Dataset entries
--------------------------------------------------

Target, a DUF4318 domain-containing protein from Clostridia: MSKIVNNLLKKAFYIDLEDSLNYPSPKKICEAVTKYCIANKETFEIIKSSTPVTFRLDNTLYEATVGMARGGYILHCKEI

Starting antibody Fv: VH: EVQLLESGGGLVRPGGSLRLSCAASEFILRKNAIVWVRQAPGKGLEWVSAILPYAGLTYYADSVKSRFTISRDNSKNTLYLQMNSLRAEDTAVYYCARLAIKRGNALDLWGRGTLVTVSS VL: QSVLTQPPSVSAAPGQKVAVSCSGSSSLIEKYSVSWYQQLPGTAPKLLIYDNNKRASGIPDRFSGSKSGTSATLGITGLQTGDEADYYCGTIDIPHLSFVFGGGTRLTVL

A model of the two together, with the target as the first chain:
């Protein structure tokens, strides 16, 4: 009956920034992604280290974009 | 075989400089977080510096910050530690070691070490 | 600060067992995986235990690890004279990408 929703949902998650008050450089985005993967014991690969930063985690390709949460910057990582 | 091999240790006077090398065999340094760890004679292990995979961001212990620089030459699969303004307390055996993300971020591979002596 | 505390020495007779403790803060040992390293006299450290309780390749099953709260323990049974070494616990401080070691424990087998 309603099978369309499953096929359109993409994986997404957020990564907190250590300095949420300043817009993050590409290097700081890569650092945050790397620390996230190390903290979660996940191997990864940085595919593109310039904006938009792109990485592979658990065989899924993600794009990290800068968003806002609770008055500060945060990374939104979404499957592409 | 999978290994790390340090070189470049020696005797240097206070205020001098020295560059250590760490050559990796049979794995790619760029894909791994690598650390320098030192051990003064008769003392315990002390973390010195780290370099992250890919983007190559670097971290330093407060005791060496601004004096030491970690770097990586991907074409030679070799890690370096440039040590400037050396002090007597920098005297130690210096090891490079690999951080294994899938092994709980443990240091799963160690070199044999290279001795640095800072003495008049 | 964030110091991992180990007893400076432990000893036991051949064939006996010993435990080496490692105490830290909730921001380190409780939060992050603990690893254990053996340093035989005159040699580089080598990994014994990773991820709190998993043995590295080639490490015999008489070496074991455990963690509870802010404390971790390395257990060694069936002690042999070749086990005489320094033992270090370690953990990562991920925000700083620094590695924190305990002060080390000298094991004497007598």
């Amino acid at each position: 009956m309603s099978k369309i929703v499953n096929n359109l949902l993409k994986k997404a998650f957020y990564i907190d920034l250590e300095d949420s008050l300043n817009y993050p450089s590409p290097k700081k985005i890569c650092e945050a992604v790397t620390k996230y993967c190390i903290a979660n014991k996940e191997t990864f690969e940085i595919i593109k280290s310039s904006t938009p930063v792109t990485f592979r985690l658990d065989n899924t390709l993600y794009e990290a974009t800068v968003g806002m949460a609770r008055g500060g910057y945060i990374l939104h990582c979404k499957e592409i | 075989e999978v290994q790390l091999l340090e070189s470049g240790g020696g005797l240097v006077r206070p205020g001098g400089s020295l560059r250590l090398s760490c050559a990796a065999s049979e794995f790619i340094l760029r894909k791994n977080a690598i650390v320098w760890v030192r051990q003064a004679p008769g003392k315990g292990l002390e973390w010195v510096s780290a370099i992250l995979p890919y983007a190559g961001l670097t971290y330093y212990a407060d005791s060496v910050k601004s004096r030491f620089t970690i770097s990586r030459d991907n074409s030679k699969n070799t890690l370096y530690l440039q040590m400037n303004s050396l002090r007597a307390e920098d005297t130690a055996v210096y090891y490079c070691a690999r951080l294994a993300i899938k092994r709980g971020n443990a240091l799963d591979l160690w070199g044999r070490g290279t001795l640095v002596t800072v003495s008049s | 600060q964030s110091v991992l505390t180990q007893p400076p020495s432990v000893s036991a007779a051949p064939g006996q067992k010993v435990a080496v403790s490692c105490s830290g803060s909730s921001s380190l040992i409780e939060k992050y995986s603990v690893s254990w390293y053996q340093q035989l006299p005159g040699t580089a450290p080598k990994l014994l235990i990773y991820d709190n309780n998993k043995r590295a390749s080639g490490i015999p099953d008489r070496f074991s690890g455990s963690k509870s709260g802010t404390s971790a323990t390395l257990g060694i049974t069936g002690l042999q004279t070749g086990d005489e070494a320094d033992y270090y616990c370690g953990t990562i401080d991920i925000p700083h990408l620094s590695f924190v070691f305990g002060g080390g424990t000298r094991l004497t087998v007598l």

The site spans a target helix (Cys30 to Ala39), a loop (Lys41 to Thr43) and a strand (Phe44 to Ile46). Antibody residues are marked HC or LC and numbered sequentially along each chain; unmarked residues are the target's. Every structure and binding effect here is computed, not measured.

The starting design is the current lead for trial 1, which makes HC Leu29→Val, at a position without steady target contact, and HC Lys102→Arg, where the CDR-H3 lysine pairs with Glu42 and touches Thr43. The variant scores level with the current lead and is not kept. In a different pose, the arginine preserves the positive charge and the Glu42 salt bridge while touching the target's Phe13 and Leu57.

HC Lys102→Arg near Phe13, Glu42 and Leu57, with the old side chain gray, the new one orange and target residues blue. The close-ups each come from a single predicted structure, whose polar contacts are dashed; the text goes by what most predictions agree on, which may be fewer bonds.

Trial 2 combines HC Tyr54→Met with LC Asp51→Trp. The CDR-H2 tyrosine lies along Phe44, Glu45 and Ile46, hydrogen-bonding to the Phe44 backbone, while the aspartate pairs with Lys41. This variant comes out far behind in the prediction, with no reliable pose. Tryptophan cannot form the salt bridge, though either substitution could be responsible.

--------------------------------------------------

Reproduce every single entry above exactly.

* **Response to this exercise**:
Target, a DUF4318 domain-containing protein from Clostridia: MSKIVNNLLKKAFYIDLEDSLNYPSPKKICEAVTKYCIANKETFEIIKSSTPVTFRLDNTLYEATVGMARGGYILHCKEI

Starting antibody Fv: VH: EVQLLESGGGLVRPGGSLRLSCAASEFILRKNAIVWVRQAPGKGLEWVSAILPYAGLTYYADSVKSRFTISRDNSKNTLYLQMNSLRAEDTAVYYCARLAIKRGNALDLWGRGTLVTVSS VL: QSVLTQPPSVSAAPGQKVAVSCSGSSSLIEKYSVSWYQQLPGTAPKLLIYDNNKRASGIPDRFSGSKSGTSATLGITGLQTGDEADYYCGTIDIPHLSFVFGGGTRLTVL

A model of the two together, with the target as the first chain:
């Protein structure tokens, strides 16, 4: 009956920034992604280290974009 | 075989400089977080510096910050530690070691070490 | 600060067992995986235990690890004279990408 929703949902998650008050450089985005993967014991690969930063985690390709949460910057990582 | 091999240790006077090398065999340094760890004679292990995979961001212990620089030459699969303004307390055996993300971020591979002596 | 505390020495007779403790803060040992390293006299450290309780390749099953709260323990049974070494616990401080070691424990087998 309603099978369309499953096929359109993409994986997404957020990564907190250590300095949420300043817009993050590409290097700081890569650092945050790397620390996230190390903290979660996940191997990864940085595919593109310039904006938009792109990485592979658990065989899924993600794009990290800068968003806002609770008055500060945060990374939104979404499957592409 | 999978290994790390340090070189470049020696005797240097206070205020001098020295560059250590760490050559990796049979794995790619760029894909791994690598650390320098030192051990003064008769003392315990002390973390010195780290370099992250890919983007190559670097971290330093407060005791060496601004004096030491970690770097990586991907074409030679070799890690370096440039040590400037050396002090007597920098005297130690210096090891490079690999951080294994899938092994709980443990240091799963160690070199044999290279001795640095800072003495008049 | 964030110091991992180990007893400076432990000893036991051949064939006996010993435990080496490692105490830290909730921001380190409780939060992050603990690893254990053996340093035989005159040699580089080598990994014994990773991820709190998993043995590295080639490490015999008489070496074991455990963690509870802010404390971790390395257990060694069936002690042999070749086990005489320094033992270090370690953990990562991920925000700083620094590695924190305990002060080390000298094991004497007598």
């Amino acid at each position: 009956m309603s099978k369309i929703v499953n096929n359109l949902l993409k994986k997404a998650f957020y990564i907190d920034l250590e300095d949420s008050l300043n817009y993050p450089s590409p290097k700081k985005i890569c650092e945050a992604v790397t620390k996230y993967c190390i903290a979660n014991k996940e191997t990864f690969e940085i595919i593109k280290s310039s904006t938009p930063v792109t990485f592979r985690l658990d065989n899924t390709l993600y794009e990290a974009t800068v968003g806002m949460a609770r008055g500060g910057y945060i990374l939104h990582c979404k499957e592409i | 075989e999978v290994q790390l091999l340090e070189s470049g240790g020696g005797l240097v006077r206070p205020g001098g400089s020295l560059r250590l090398s760490c050559a990796a065999s049979e794995f790619i340094l760029r894909k791994n977080a690598i650390v320098w760890v030192r051990q003064a004679p008769g003392k315990g292990l002390e973390w010195v510096s780290a370099i992250l995979p890919y983007a190559g961001l670097t971290y330093y212990a407060d005791s060496v910050k601004s004096r030491f620089t970690i770097s990586r030459d991907n074409s030679k699969n070799t890690l370096y530690l440039q040590m400037n303004s050396l002090r007597a307390e920098d005297t130690a055996v210096y090891y490079c070691a690999r951080l294994a993300i899938k092994r709980g971020n443990a240091l799963d591979l160690w070199g044999r070490g290279t001795l640095v002596t800072v003495s008049s | 600060q964030s110091v991992l505390t180990q007893p400076p020495s432990v000893s036991a007779a051949p064939g006996q067992k010993v435990a080496v403790s490692c105490s830290g803060s909730s921001s380190l040992i409780e939060k992050y995986s603990v690893s254990w390293y053996q340093q035989l006299p005159g040699t580089a450290p080598k990994l014994l235990i990773y991820d709190n309780n998993k043995r590295a390749s080639g490490i015999p099953d008489r070496f074991s690890g455990s963690k509870s709260g802010t404390s971790a323990t390395l257990g060694i049974t069936g002690l042999q004279t070749g086990d005489e070494a320094d033992y270090y616990c370690g953990t990562i401080d991920i925000p700083h990408l620094s590695f924190v070691f305990g002060g080390g424990t000298r094991l004497t087998v007598l």

The site spans a target helix (Cys30 to Ala39), a loop (Lys41 to Thr43) and a strand (Phe44 to Ile46). Antibody residues are marked HC or LC and numbered sequentially along each chain; unmarked residues are the target's. Every structure and binding effect here is computed, not measured.

The starting design is the current lead for trial 1, which makes HC Leu29→Val, at a position without steady target contact, and HC Lys102→Arg, where the CDR-H3 lysine pairs with Glu42 and touches Thr43. The variant scores level with the current lead and is not kept. In a different pose, the arginine preserves the positive charge and the Glu42 salt bridge while touching the target's Phe13 and Leu57.

HC Lys102→Arg near Phe13, Glu42 and Leu57, with the old side chain gray, the new one orange and target residues blue. The close-ups each come from a single predicted structure, whose polar contacts are dashed; the text goes by what most predictions agree on, which may be fewer bonds.

Trial 2 combines HC Tyr54→Met with LC Asp51→Trp. The CDR-H2 tyrosine lies along Phe44, Glu45 and Ile46, hydrogen-bonding to the Phe44 backbone, while the aspartate pairs with Lys41. This variant comes out far behind in the prediction, with no reliable pose. Tryptophan cannot form the salt bridge, though either substitution could be responsible.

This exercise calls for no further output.